Most British citizens saw little reason to question their government’s line on the internment camps. The newspapers had helped stir up racist fears during the rebellion by printing gory photographs of murdered settlers and detailing the "bestial" and "degraded" practices of the insurgents. The sensational coverage made Mau Mau a household word, synonymous with savagery. "There was a sense," Elkins points out, "that [the Mau Mau] got what they deserved." The colonial secretary, Alan Lennox-Boyd, and his party’s prime ministers, including Winston Churchill, continued to tout the system’s successes despite mounting evidence of abuses. "It was," Elkins writes, "as if by insisting loudly enough and long enough, [the authorities] could somehow revise the reality of their campaign of terror, dehumanizing torture, and genocide."
As disturbing reports trickled out of Kenya, a handful of Labour Party MPs led by Barbara Castle began to press for an independent investigation into the detention system. But not until 1959, after the fatal beating of 11 detainees in Hola prison, were the detention camps finally closed, heralding the end of British rule in Kenya. Still, the full story never came out. The political focus in England shifted quickly enough to allow the perpetrators time to cover their tracks. Kenyans recall seeing bonfires around Nairobi in the final days before the British departure in 1963; former colonial officers have acknowledged receiving orders to destroy hundreds of thousands of documents relating to the Pipeline’s victims.
When the Abu Ghraib prison scandal broke last summer, Elkins was completing the final chapter of her book. She found the parallels unnerving.

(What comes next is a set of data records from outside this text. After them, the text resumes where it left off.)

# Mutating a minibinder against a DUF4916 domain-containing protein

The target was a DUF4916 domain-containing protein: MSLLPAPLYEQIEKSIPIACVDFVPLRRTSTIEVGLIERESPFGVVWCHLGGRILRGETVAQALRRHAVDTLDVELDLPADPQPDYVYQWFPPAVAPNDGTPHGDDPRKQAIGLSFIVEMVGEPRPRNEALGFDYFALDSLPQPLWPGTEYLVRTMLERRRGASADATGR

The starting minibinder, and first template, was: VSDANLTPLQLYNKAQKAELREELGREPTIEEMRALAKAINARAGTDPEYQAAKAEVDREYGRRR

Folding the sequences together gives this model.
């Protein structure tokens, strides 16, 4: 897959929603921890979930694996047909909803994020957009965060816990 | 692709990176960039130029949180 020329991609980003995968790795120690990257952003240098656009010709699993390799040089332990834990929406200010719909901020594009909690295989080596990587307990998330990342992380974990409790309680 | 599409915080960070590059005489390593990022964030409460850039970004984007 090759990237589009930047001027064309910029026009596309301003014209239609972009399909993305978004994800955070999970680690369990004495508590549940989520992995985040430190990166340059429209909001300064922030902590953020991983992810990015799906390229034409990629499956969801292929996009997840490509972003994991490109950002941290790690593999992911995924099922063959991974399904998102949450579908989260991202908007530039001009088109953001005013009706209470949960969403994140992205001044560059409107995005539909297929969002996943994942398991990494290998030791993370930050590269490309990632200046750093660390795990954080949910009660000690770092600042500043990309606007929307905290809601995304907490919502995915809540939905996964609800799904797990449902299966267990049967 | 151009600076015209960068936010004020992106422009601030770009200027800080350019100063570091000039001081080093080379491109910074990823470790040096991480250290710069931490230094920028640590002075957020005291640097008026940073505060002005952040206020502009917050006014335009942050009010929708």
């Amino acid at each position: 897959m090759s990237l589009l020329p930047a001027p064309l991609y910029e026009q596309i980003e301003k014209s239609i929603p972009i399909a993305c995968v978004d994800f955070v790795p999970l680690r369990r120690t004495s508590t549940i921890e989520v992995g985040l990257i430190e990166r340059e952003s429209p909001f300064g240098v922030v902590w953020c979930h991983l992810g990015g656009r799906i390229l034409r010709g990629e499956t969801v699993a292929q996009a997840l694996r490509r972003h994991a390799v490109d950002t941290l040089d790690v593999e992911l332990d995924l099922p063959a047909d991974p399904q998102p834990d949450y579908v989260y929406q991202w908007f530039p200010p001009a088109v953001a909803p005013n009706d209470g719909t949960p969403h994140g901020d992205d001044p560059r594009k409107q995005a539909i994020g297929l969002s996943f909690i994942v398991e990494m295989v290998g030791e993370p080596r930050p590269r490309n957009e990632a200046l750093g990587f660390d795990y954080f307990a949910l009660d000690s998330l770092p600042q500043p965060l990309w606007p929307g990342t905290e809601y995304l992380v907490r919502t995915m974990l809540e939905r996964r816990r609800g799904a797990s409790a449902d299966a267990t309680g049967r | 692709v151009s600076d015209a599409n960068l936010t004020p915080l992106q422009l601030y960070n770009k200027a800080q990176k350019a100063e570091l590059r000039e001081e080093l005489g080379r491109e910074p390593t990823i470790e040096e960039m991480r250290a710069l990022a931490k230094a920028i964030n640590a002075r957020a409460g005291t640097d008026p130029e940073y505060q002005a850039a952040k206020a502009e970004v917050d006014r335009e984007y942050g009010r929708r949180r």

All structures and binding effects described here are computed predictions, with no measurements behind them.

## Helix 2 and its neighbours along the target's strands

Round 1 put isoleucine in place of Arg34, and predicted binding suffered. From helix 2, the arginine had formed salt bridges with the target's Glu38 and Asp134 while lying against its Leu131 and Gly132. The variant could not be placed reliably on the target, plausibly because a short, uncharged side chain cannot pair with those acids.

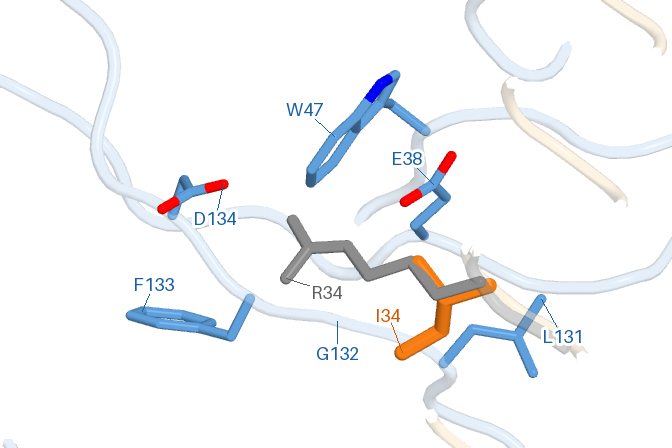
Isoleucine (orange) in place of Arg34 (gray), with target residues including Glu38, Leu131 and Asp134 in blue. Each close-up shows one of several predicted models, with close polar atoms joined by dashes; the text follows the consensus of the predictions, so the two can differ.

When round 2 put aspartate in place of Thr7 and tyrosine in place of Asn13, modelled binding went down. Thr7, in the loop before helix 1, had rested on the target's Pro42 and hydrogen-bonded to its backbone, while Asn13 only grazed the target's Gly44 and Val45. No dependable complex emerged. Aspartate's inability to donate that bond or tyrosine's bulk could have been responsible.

The excuses for torture given by American officials closely resembled those that British prime minister Harold Macmillan and his colonial secretary gave in 1959 when they were confronted with the 11 beating deaths. "Whether it’s Britain’s ‘civilizing mission’ or America’s ‘freedom and democracy,’" she says, "the dark side of Western imperialism and the official wisdom behind it have not changed much in the last 50 years."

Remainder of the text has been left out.